Na telinha da tevê, um grande sofá abriga uma mulher com figurino glamouroso, que sustenta brincos grandes, muito brilhosos e tem cabelos loiros penteados ao estilo das divas de décadas anteriores. Sempre sorridente, ela comanda conversas animadas, distribui selinhos e chama seus convidados pelo carinhoso apelido de "gracinha".

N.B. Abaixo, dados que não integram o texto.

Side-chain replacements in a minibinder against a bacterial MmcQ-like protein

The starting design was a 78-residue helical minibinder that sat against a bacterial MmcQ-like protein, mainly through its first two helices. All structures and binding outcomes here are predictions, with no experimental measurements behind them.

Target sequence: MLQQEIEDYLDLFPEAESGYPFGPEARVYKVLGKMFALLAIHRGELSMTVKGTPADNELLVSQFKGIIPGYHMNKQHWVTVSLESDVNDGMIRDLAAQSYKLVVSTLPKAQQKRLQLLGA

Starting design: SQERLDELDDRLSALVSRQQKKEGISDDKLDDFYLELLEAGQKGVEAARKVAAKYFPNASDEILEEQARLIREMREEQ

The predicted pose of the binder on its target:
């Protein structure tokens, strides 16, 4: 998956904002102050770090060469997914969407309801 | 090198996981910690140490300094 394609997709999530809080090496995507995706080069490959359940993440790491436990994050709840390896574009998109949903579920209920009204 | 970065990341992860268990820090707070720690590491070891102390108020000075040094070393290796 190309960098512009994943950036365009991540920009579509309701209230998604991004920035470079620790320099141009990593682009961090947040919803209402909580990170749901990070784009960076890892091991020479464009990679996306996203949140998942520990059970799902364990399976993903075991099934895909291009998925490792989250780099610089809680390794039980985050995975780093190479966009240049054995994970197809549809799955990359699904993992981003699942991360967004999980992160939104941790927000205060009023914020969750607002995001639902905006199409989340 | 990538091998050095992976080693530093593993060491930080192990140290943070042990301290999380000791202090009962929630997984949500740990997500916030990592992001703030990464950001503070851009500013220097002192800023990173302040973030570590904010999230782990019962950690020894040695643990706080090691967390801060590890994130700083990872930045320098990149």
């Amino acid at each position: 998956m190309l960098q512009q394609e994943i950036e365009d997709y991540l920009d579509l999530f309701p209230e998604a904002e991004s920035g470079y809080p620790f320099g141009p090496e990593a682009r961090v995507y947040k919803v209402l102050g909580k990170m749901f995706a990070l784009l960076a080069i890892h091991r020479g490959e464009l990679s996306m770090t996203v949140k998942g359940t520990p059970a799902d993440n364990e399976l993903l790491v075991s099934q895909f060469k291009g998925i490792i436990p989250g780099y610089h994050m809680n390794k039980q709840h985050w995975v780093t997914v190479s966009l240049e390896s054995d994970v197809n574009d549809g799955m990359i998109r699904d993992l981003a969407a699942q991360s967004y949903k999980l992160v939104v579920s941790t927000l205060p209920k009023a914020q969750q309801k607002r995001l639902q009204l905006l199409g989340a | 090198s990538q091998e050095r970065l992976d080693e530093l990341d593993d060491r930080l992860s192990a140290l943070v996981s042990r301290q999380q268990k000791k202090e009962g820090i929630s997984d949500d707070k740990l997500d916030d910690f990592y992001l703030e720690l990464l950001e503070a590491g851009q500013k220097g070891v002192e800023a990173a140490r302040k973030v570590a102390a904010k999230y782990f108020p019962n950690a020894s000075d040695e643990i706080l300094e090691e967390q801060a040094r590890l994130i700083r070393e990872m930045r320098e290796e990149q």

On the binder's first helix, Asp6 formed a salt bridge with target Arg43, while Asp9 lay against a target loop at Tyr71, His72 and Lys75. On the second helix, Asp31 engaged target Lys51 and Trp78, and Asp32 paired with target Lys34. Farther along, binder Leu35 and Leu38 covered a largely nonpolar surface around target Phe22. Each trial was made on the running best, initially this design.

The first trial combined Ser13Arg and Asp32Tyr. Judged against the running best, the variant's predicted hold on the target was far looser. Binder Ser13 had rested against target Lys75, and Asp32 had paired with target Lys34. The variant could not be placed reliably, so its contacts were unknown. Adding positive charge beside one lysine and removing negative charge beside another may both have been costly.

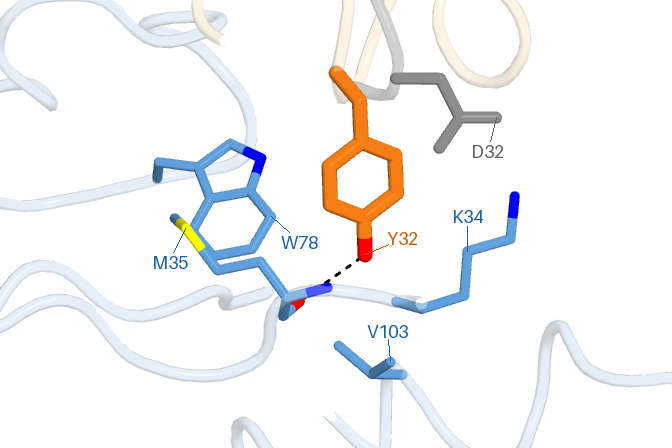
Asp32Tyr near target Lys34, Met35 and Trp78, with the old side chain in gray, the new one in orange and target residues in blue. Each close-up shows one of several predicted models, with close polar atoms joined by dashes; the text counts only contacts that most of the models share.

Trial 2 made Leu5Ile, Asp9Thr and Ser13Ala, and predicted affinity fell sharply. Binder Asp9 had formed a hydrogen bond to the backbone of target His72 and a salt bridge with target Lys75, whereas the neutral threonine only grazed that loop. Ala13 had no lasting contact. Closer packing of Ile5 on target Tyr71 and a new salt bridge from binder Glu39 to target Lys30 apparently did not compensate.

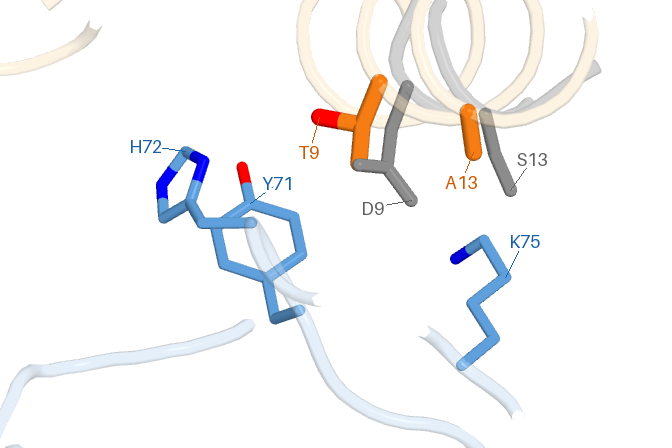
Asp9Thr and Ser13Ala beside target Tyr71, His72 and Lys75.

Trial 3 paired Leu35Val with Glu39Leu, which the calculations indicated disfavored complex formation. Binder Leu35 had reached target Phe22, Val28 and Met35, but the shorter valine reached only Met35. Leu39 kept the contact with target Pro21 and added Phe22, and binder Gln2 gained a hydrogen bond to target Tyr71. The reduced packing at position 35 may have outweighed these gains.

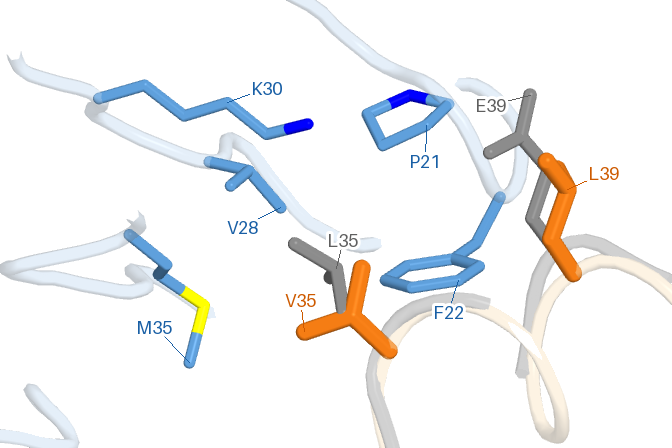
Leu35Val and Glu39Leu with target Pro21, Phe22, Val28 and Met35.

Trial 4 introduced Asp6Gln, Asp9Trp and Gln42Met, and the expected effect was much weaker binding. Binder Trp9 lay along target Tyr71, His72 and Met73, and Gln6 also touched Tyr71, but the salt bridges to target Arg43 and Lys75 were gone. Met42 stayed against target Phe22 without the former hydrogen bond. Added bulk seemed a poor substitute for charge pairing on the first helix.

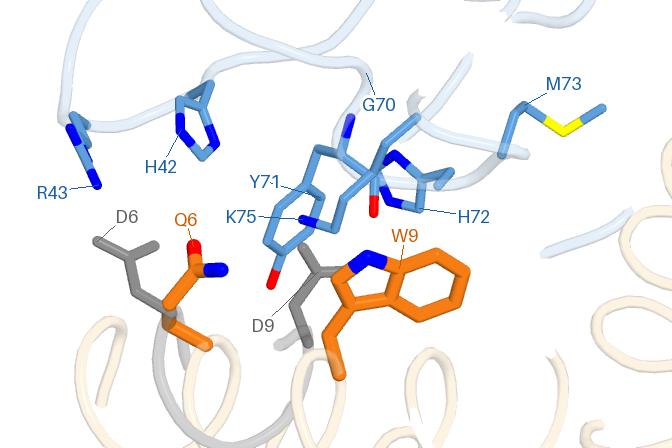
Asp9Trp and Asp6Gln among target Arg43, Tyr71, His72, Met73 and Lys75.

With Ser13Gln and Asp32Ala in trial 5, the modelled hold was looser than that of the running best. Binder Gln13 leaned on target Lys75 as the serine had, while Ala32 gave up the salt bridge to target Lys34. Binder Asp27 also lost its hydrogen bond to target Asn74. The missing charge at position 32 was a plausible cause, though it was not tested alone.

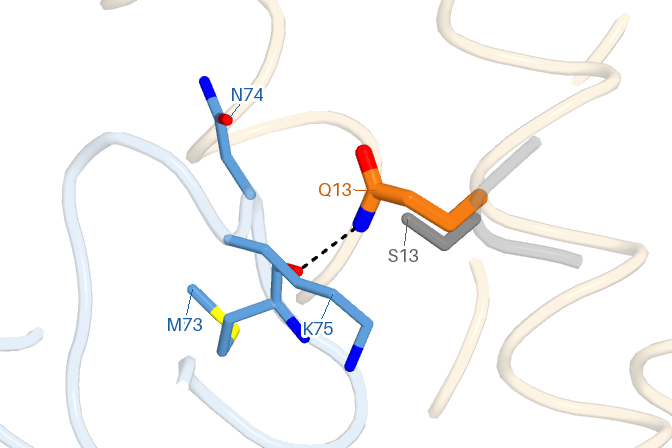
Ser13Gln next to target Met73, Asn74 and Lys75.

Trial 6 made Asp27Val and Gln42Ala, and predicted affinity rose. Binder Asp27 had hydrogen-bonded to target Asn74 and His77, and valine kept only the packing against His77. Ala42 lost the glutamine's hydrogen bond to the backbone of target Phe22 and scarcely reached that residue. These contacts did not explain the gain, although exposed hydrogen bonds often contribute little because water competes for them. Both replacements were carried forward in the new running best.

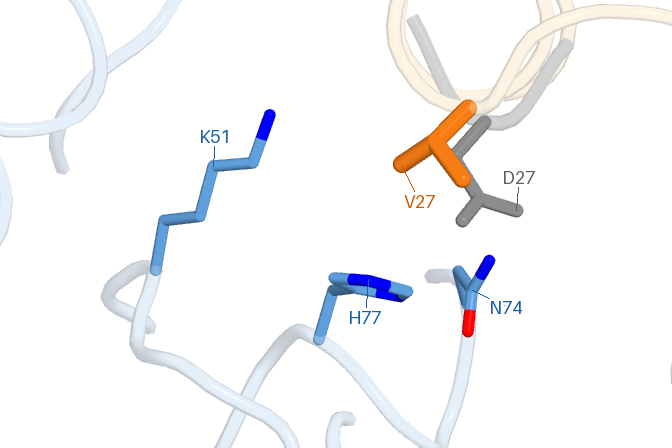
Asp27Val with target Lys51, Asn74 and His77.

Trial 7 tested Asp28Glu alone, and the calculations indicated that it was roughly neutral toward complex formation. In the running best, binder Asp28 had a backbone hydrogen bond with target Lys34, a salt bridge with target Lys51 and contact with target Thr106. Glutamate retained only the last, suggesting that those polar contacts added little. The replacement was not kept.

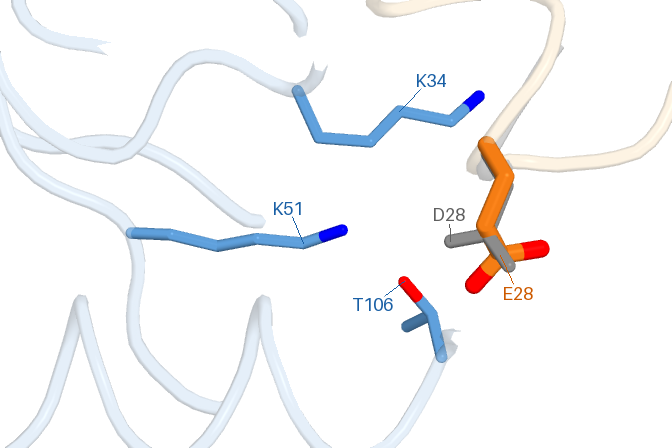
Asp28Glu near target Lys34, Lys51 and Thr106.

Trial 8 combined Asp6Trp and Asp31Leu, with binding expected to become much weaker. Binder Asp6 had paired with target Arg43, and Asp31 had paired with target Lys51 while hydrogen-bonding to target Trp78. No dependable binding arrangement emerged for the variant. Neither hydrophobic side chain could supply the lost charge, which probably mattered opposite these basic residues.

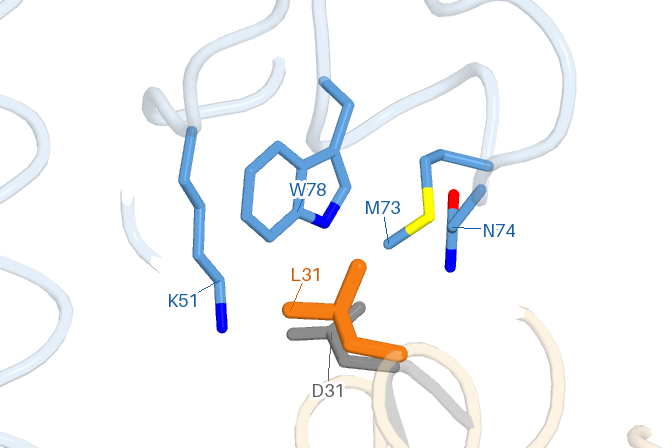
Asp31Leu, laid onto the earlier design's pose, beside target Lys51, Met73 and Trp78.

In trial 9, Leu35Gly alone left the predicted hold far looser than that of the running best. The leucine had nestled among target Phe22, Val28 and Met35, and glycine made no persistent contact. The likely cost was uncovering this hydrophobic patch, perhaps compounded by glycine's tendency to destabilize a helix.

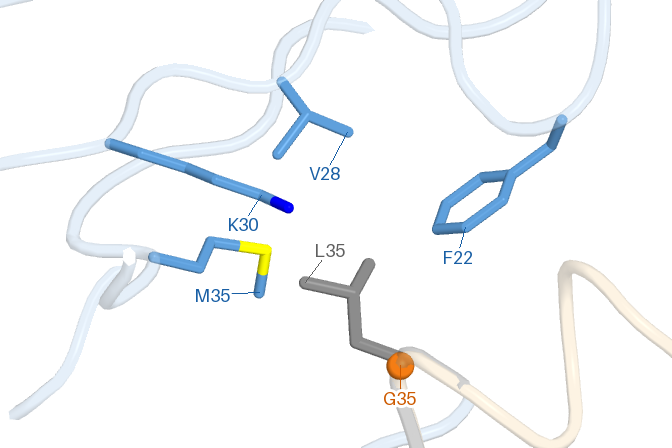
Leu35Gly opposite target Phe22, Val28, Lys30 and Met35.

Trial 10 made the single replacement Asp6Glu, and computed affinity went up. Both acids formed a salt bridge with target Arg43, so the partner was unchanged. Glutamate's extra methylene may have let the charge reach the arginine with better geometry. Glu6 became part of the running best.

A descrição acima é simplista, porém, ainda a mais presente no imaginário popular dos brasileiros quando o assunto é Hebe Camargo. Levar a memória da apresentadora a outros patamares (envolvendo questões ideológicas e vida pessoal) é a proposta do filme Hebe - a Estrela do Brasil. O trabalho foi exibido no Brasil pela primeira vez na quarta-feira à noite, durante mostra competitiva de longas brasileiros no Festival de Cinema de Gramado, e apresenta Hebe como uma figura potente e política.
— Gostei de descobrir a mulher que ela era, com todas as vitórias, com todos os fracassos, com as inseguranças, com as alegrias. Foi muito interessante descobrir uma pessoa inteira — apontou Andréa Beltrão, que aceitou o desafio de viver a diva nos cinemas.
Com estreia nacional prevista para o dia 26 de setembro, o longa com direção de Maurício Farias faz um recorte da vida de Hebe na década de 1980, quando seu programa era alvo constante da censura. Paralelo a isso, a apresentadora também enfrentava dramas pessoais no casamento. O marido, vivido por Marco Ricca, é um homem ciumento que protagoniza um relacionamento abusivo com Hebe, oscilando momentos de extrema fofura com surtos violentos. Caracterizada no filme com idade próxima dos 60 anos, a apresentadora demora mais para entender que não quer mais ser comandada por um homem em casa do que para bater de frente com censores da ditadura na tevê aberta.
Hebe - a Estrela do Brasil traz dois gritos de liberdade da apresentadora. O primeiro, bem pessoal, é o grito da mulher que não quer mais ter a vida controlada por um homem. O segundo é público, com a apresentadora transformando seu programa ao vivo na tevê aberta numa espécie de palanque para afrontar a censura com assuntos como Aids e homossexualidade.
— Escolhi mostrar este momento de explosão e de transformação dela, quando ela deixa de ser boneca e passa a ter voz. Trabalhamos no roteiro há quatro anos, mas agora o filme ganhou outro sentido diante das transformações recentes pelas quais o país está passando — disse a roteirista Carolina Kotscho, também reconhecida pelo roteiro do longa 2 Filhos de Francisco.
O filme ganha com a escolha por não apresentar a vida toda de Hebe Camargo na telona, o que poderia ser um pouco cansativo. O recorte proposto reforça o diálogo da história com o momento atual do Brasil. Ambientada a partir de 1985, a obra apresenta um Brasil que se abre após anos de regime militar e ditadura. Mesmo identificada com posicionamentos de direita — era apoiadora de Maluf —, a Hebe do filme serve como propulsora de questões que estão novamente em voga, como a defesa pelas minorias e a valorização da democracia.
— Ela (Hebe) é a prova de que defender o que é certo não é questão ideológica, mas de caráter — opinou a roteirista.